The ministry of John the baptist is marked by a remarkable freedom – he wears strange clothes, he eats strange food, he lives in strange places. When asked who he is, He proclaims without fear that he is ‘just’ the voice of one who cries in the wilderness – or put another way, he is the mouthpiece of God himself – that the Life in Him is the very Life of God bearing witness to that Life coming into the world in Jesus Christ – a Life that comes from somewhere else – Where are you from??

We can ourselves only bear witness to that Life of Jesus, to the Good News, if we ourselves have that same life in us, or put another way, if we know from where we have come from. If like the old lady we know we have come from God and are going to God – if our Life suggests we are from somewhere else . . . to know as Jesus says that we have been ‘born from above’

As we shall hear once more this coming week – to whoever believed in his name Jesus gives the power to become children of God, who were born, not of blood or of the will of the flesh or of the will of man, but of God. . . .

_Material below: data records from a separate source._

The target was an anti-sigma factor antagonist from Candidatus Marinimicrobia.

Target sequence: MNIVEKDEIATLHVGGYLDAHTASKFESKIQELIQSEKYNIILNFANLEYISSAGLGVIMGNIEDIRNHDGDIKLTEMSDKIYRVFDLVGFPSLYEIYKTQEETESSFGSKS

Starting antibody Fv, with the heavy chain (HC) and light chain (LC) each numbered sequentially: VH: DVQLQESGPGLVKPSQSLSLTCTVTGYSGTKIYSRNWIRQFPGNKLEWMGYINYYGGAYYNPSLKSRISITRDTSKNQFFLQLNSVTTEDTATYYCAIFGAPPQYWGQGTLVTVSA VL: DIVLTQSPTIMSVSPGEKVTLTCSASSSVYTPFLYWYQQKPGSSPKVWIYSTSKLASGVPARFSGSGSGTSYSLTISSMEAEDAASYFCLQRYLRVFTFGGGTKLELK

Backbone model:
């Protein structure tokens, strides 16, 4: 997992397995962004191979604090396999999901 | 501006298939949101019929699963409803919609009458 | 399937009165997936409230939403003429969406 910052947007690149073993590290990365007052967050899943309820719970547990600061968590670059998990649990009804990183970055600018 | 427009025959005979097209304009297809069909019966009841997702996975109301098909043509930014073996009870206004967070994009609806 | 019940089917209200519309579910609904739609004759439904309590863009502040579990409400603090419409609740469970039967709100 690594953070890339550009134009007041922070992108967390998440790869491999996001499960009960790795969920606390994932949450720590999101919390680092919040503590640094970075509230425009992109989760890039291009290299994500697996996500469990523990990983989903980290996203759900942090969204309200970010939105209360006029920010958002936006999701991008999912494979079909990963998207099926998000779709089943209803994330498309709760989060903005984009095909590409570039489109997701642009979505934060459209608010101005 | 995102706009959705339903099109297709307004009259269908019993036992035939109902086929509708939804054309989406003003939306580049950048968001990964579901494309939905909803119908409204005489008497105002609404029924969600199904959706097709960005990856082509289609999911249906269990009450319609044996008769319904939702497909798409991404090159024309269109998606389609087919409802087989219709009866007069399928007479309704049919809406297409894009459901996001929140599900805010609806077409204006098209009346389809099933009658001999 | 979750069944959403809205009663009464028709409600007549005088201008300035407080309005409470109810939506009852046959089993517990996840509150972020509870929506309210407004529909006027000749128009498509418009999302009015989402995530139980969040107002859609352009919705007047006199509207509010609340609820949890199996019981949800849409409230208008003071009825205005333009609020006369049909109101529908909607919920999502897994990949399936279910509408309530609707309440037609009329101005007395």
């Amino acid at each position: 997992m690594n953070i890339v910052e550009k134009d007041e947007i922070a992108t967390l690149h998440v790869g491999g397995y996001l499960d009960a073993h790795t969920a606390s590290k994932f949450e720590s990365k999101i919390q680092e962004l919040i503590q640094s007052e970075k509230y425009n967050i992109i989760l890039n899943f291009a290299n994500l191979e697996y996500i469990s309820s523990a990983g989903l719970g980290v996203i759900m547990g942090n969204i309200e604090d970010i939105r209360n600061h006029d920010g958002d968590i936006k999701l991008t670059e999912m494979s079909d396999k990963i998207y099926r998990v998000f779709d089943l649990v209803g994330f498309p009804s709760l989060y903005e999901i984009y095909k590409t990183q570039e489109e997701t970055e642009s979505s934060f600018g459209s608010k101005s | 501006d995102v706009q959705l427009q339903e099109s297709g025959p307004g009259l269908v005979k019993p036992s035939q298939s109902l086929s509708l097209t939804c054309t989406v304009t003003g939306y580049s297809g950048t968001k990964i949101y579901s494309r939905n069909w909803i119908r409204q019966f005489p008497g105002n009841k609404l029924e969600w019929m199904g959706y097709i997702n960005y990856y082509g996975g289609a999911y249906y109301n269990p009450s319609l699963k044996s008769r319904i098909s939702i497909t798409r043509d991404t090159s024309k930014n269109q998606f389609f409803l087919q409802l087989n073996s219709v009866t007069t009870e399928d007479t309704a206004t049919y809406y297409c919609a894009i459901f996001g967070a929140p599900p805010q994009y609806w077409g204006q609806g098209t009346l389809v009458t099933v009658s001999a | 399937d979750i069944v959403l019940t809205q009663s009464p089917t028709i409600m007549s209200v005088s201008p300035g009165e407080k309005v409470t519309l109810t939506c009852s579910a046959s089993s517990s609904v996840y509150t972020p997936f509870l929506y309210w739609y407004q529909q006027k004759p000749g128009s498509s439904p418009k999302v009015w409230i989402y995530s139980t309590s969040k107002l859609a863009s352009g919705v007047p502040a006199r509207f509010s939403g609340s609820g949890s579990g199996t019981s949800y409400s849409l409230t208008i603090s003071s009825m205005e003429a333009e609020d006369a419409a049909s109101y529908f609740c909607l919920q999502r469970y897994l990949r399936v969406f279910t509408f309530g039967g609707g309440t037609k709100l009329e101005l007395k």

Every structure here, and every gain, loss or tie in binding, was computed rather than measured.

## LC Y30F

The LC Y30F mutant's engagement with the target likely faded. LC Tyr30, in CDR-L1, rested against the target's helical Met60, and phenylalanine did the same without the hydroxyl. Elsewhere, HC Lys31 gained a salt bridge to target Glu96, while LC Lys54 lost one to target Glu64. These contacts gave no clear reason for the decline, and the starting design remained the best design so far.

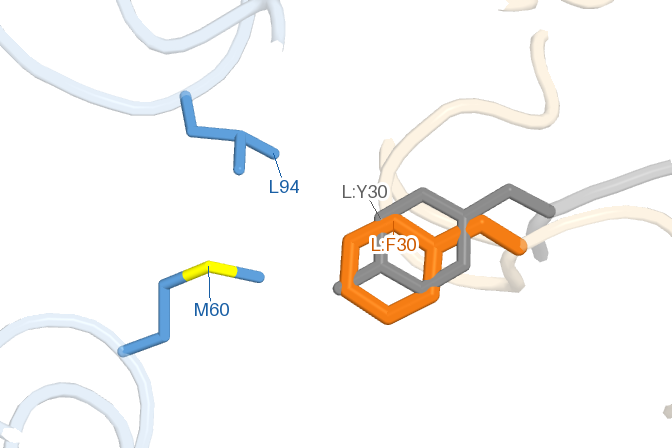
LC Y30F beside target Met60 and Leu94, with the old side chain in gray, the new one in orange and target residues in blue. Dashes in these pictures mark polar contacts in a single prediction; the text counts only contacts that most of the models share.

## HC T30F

To be Christian is not as the wider world puts it, to belong to a certain religious group – no, it is to be one who has been brought home, to know who we are, and where we are and where we are from, to where we are going – it is to hear the words of Scripture as God our Father speaking to us, and to know his life flowing through us – it is to know that in this sacrament of the Eucharist, God feeds us with His Life in Christ

Home – a place of rich stories, a place of wonderful meals, a place buried deep in our human memory. As this season of the year awakens so very many memories, may we Know deep within ourselves the answer to the question . . .

Where are you from?

And so, ‘May the God of peace himself sanctify you entirely; and may your spirit and soul and body be kept sound and blameless at the coming of our Lord Jesus Christ. The one who calls you is faithful, and he will do this.’